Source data
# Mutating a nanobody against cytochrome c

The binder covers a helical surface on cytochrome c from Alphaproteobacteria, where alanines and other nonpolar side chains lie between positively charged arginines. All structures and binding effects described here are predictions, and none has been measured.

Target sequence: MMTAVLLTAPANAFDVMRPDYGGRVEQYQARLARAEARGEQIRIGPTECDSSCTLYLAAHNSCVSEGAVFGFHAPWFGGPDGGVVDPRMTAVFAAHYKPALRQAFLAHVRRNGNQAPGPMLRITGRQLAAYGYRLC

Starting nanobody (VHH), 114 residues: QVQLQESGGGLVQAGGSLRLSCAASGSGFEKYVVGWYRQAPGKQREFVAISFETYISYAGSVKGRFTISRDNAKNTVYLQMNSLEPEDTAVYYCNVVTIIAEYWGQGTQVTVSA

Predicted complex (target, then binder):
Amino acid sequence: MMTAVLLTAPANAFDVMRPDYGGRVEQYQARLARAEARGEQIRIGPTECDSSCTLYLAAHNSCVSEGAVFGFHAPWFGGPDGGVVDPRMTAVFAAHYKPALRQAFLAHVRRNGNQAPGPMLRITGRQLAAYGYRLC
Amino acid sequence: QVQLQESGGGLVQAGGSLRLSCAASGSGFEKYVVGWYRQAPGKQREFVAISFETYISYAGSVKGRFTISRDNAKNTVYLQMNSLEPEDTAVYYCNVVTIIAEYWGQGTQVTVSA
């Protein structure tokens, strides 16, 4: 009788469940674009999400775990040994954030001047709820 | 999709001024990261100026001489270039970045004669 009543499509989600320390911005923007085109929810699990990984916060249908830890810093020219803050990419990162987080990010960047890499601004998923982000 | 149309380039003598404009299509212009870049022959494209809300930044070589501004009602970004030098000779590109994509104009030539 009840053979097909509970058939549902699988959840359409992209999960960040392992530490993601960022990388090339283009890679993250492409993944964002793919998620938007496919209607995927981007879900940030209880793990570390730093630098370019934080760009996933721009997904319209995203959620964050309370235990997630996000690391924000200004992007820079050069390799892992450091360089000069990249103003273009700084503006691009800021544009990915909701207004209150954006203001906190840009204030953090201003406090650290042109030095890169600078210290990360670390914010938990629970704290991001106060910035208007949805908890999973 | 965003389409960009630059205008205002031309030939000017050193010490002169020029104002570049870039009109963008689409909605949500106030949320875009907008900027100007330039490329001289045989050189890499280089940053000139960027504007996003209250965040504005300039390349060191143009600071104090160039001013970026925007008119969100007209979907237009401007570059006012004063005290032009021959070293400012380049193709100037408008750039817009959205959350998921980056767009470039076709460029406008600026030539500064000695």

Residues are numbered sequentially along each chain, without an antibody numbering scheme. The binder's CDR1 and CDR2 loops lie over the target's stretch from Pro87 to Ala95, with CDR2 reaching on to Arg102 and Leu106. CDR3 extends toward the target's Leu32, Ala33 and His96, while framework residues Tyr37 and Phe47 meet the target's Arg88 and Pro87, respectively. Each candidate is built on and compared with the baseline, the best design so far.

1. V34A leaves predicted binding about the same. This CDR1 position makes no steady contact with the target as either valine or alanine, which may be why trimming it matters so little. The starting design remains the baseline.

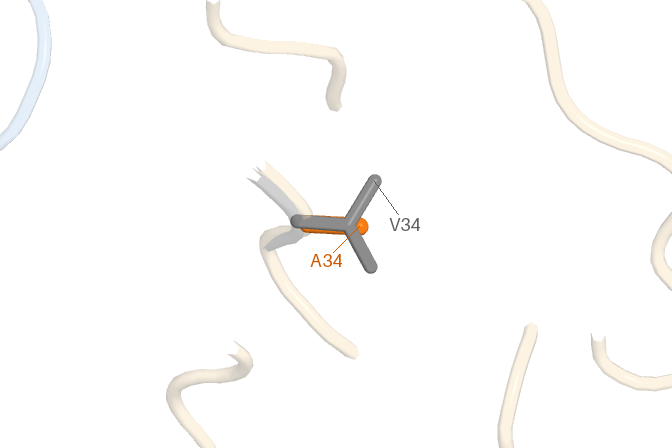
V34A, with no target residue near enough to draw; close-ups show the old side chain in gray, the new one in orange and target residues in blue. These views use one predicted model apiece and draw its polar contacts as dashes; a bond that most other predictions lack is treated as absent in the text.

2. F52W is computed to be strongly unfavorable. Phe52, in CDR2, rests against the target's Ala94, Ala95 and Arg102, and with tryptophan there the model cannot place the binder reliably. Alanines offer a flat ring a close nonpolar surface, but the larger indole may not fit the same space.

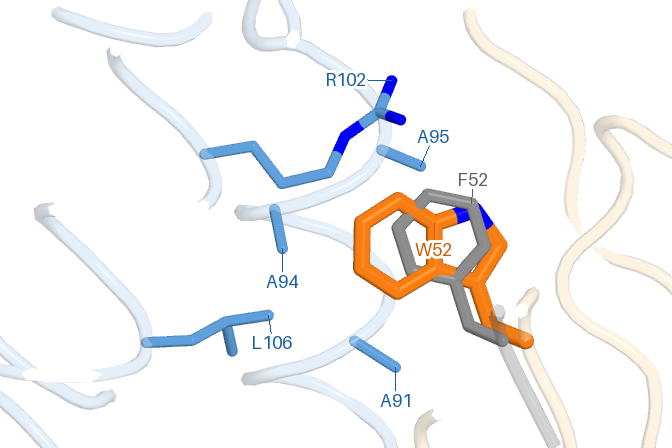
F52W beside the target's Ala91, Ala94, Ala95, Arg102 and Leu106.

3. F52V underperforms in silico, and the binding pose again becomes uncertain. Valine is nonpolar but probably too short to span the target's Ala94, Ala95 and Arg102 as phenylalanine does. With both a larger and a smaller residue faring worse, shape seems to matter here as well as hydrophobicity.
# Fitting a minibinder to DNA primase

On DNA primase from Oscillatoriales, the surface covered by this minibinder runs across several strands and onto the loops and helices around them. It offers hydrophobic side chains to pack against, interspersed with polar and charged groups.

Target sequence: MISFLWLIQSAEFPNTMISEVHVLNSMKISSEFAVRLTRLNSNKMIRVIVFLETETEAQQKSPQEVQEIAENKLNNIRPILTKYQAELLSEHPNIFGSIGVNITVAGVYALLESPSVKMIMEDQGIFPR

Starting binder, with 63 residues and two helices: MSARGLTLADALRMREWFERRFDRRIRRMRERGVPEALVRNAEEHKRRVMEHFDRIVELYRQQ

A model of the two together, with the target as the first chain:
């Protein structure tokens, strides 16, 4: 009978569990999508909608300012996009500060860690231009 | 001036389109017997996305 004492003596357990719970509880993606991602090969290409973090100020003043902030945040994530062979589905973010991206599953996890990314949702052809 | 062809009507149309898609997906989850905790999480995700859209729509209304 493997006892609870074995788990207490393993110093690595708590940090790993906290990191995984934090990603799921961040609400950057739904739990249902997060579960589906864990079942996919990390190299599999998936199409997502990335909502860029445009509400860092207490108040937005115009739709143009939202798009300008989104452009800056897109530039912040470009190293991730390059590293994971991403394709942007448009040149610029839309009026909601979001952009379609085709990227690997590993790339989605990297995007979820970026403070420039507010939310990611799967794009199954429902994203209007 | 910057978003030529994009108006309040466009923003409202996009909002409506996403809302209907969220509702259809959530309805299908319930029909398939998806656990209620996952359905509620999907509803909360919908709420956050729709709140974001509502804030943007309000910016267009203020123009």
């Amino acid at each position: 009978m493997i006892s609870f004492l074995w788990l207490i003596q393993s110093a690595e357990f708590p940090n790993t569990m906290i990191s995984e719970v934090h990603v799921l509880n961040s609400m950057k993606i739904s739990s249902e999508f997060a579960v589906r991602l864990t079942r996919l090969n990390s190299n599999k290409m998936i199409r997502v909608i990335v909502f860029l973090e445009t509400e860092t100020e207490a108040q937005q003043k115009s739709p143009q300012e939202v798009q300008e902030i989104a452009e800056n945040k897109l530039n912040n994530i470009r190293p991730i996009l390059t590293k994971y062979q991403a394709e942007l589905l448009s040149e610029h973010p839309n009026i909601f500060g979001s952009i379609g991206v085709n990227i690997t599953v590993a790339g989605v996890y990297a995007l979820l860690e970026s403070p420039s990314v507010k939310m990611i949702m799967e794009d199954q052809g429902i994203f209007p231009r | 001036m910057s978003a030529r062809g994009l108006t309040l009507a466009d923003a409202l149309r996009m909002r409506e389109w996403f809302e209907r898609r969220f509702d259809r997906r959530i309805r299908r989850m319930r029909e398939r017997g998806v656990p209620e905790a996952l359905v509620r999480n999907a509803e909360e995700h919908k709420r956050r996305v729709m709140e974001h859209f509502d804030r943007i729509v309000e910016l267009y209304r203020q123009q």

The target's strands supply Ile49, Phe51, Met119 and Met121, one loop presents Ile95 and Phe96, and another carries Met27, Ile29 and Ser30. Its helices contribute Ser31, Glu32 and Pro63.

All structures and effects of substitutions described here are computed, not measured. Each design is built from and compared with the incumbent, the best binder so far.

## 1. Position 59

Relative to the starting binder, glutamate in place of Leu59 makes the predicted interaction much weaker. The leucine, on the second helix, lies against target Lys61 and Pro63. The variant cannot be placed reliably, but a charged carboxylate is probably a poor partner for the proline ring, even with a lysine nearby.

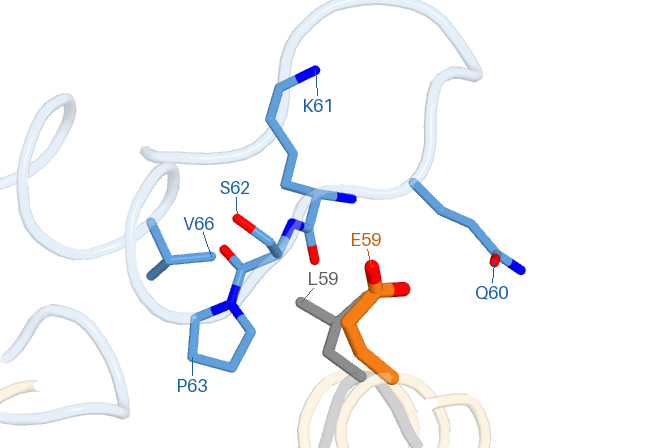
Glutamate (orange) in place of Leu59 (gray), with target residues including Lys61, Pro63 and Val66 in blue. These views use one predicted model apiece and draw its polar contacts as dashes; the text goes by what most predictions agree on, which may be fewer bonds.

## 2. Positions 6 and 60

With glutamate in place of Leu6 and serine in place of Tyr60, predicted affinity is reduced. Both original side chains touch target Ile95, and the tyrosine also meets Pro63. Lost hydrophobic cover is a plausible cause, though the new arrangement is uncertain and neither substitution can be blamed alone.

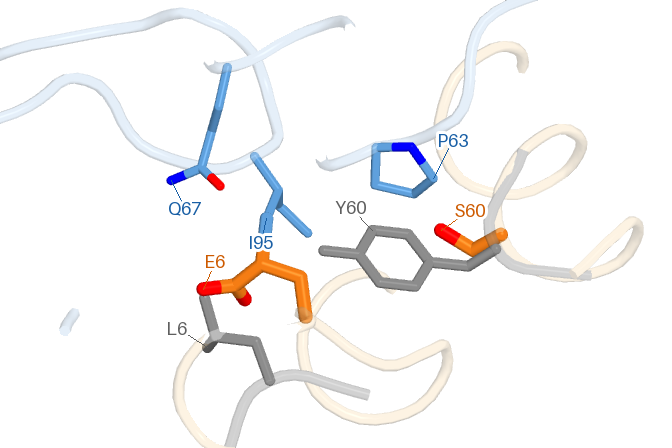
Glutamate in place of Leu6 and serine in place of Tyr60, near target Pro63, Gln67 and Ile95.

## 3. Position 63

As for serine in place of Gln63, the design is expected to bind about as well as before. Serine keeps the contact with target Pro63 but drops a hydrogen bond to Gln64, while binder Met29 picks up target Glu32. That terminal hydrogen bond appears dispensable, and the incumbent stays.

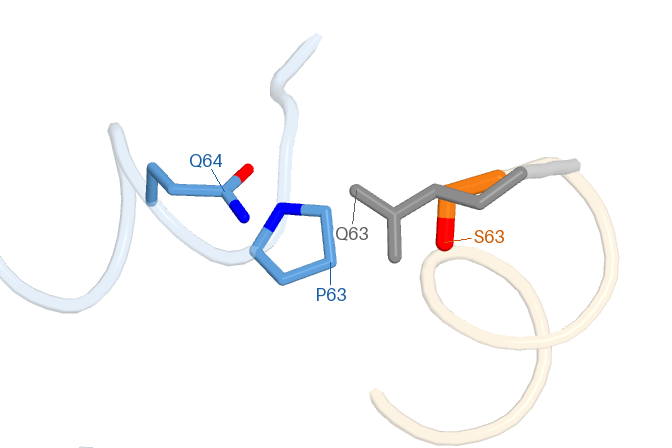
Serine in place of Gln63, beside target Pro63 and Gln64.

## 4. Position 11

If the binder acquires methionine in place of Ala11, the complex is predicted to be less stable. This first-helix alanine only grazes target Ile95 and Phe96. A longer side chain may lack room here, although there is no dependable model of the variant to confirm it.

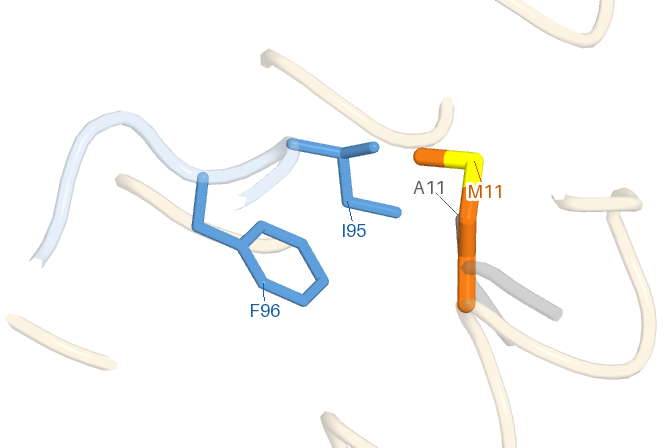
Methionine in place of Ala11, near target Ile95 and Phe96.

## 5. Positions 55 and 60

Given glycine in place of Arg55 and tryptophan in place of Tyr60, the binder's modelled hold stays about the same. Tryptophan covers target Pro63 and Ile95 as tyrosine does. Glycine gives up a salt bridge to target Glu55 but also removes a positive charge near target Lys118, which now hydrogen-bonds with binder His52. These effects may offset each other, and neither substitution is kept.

» Task brief: "V34A, with no" marks the first line to copy, and "3. F52V underperforms" marks the last. Repeat that stretch above exactly, with no pictures.

» Response to this exercise:
V34A, with no target residue near enough to draw; close-ups show the old side chain in gray, the new one in orange and target residues in blue. These views use one predicted model apiece and draw its polar contacts as dashes; a bond that most other predictions lack is treated as absent in the text.

2. F52W is computed to be strongly unfavorable. Phe52, in CDR2, rests against the target's Ala94, Ala95 and Arg102, and with tryptophan there the model cannot place the binder reliably. Alanines offer a flat ring a close nonpolar surface, but the larger indole may not fit the same space.

F52W beside the target's Ala91, Ala94, Ala95, Arg102 and Leu106.

3. F52V underperforms in silico, and the binding pose again becomes uncertain. Valine is nonpolar but probably too short to span the target's Ala94, Ala95 and Arg102 as phenylalanine does. With both a larger and a smaller residue faring worse, shape seems to matter here as well as hydrophobicity.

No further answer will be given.